Harist menjelaskan, mereka dilaporkan dengan tudingan pemalsuan identitas, penipuan, dan perbuatan tidak menyenangkan. Dia menduga para, joki itu tergabung dalam sebuah sindikat kejahatan akademik. Karena, para pelaku mengaku di bawah koordinator dari Purwokerto dan Jakarta.

Dugaan tersebut, didukung dengan bukti percakapan dalam ponsel joki yang ditemukan. Harits menyebut ada kelompok lain yang jumlahnya 30 orang sudah berada di Bandung. 

“Mereka menginap di dalam hotel yang sama. Biaya hotel, tiket perjalanan, dan akomodasi di Bandung ditanggung oleh koordinator,” katanya.
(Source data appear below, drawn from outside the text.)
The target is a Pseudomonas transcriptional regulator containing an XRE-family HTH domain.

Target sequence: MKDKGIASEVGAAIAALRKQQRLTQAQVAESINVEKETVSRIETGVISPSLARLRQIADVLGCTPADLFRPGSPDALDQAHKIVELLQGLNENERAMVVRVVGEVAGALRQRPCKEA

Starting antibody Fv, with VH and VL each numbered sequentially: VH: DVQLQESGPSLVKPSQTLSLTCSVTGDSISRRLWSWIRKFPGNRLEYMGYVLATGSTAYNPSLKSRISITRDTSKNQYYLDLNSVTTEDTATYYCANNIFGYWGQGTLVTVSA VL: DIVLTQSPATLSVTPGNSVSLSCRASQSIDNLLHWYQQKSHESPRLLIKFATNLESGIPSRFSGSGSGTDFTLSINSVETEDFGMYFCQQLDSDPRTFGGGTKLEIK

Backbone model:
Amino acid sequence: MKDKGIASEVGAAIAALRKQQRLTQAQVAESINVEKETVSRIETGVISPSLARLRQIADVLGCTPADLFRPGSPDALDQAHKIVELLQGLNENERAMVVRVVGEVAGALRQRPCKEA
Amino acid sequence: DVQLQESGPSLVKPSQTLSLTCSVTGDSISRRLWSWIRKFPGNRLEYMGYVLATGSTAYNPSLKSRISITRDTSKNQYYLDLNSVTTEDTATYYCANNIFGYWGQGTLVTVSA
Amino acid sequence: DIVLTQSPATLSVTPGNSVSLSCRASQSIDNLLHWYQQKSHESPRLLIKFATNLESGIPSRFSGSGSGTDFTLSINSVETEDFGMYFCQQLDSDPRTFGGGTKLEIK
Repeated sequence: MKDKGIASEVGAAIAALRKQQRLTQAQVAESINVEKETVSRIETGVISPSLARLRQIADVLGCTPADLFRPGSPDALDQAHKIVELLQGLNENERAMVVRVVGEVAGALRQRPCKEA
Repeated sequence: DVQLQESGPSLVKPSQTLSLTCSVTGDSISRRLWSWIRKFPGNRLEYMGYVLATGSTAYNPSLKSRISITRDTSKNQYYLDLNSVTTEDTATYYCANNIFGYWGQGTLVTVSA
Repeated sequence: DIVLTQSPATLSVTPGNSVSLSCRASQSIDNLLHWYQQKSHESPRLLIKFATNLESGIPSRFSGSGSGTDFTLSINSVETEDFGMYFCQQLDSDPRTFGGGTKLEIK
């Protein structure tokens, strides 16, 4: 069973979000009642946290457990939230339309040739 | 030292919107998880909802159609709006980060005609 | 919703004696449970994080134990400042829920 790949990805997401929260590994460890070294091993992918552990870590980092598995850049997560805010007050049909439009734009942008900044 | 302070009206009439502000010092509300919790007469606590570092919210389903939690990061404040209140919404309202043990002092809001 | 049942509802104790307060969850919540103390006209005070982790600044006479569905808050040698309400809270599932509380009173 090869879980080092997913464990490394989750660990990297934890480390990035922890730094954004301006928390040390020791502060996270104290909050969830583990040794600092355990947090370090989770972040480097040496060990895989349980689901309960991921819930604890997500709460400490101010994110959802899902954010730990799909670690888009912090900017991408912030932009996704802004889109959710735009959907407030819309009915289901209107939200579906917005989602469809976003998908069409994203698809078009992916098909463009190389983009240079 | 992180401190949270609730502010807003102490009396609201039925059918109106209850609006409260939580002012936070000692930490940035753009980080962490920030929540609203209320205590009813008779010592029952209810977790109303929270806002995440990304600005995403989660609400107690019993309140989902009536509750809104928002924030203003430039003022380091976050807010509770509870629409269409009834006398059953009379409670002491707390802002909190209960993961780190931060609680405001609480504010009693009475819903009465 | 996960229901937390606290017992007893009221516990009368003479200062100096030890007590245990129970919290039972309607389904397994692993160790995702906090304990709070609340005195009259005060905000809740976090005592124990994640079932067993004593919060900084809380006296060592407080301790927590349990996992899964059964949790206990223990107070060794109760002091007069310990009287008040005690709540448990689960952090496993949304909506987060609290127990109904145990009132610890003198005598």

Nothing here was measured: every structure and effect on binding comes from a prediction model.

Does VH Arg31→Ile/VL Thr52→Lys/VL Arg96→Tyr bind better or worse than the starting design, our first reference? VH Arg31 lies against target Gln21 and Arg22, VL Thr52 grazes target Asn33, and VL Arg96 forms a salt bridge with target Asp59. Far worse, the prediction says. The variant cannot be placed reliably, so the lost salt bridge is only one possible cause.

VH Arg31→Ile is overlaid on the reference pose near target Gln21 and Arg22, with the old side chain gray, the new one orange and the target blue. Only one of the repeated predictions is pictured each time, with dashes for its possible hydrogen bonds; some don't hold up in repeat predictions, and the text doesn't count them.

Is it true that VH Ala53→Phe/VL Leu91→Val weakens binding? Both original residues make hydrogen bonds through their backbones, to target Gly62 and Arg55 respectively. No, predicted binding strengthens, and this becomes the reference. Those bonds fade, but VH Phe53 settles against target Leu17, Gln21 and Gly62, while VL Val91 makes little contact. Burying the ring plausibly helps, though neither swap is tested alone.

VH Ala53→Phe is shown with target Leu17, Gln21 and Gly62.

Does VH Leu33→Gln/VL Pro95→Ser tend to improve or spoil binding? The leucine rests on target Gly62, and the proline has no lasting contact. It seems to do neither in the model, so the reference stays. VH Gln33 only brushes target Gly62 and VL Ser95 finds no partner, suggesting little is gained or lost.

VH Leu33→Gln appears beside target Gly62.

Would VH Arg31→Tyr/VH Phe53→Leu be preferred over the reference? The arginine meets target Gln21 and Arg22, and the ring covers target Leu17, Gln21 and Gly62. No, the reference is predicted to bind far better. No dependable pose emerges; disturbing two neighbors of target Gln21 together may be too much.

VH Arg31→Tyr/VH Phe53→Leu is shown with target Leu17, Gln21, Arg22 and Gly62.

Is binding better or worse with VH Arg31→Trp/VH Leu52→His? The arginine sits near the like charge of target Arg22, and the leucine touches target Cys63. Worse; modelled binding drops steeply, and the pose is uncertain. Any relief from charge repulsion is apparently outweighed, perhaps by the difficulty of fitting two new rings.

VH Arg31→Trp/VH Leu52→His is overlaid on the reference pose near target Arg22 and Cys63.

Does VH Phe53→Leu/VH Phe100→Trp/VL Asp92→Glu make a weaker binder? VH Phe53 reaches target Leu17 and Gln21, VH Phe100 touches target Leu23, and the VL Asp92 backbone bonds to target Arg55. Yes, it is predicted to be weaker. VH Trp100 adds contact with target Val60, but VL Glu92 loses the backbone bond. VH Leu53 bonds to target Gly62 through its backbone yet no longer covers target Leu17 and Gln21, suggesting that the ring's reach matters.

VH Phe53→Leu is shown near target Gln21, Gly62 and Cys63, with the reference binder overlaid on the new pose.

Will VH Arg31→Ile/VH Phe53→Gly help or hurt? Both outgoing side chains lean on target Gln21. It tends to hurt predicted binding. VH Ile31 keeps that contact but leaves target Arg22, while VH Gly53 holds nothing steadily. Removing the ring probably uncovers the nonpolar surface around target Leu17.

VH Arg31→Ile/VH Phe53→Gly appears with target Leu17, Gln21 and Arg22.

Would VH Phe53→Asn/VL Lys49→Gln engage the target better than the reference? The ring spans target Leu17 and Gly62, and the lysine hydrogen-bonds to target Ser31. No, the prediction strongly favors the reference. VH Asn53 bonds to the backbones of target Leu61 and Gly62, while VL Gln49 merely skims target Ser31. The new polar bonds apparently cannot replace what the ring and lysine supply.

Selain itu, kata dia, dari keterangan pelaku juga inisial koordinator itu MR dari Purwokerto dan IDR dari Jakarta. Tiap pelaku mengaku dibayar Rp 4 juta.  “Transkrip itu dilampirkan dalam laporan ke kepolisian. Bukti transkrip yang kami serahkan cukup tebal sampai 80-an halaman,” kata Harits. 

Oihaknya sudah mengirim surat untuk meminta klarifikasi dari kampus para pelaku terkait kebenaran identitas mereka. Sebagian besar para pelaku merupakan mahasiswa di Jawa Tengah. Bahkan, kampus terkait telah meminta kronologis peristiwa untuk memproses mahasiswanya yang kalau terbukti benar telah berbuat pidana. 

Seleksi tes masuk Fakultas Kedokteran Unisba, kata dia, dilakukan dua kali yaitu pada 19-20 Mei 2018. Seleksi pertama berupa psikotes dan seleksi kedua berupa tes akademik. Temuan joki tersebut, ada di seleksi gelombang kedua. 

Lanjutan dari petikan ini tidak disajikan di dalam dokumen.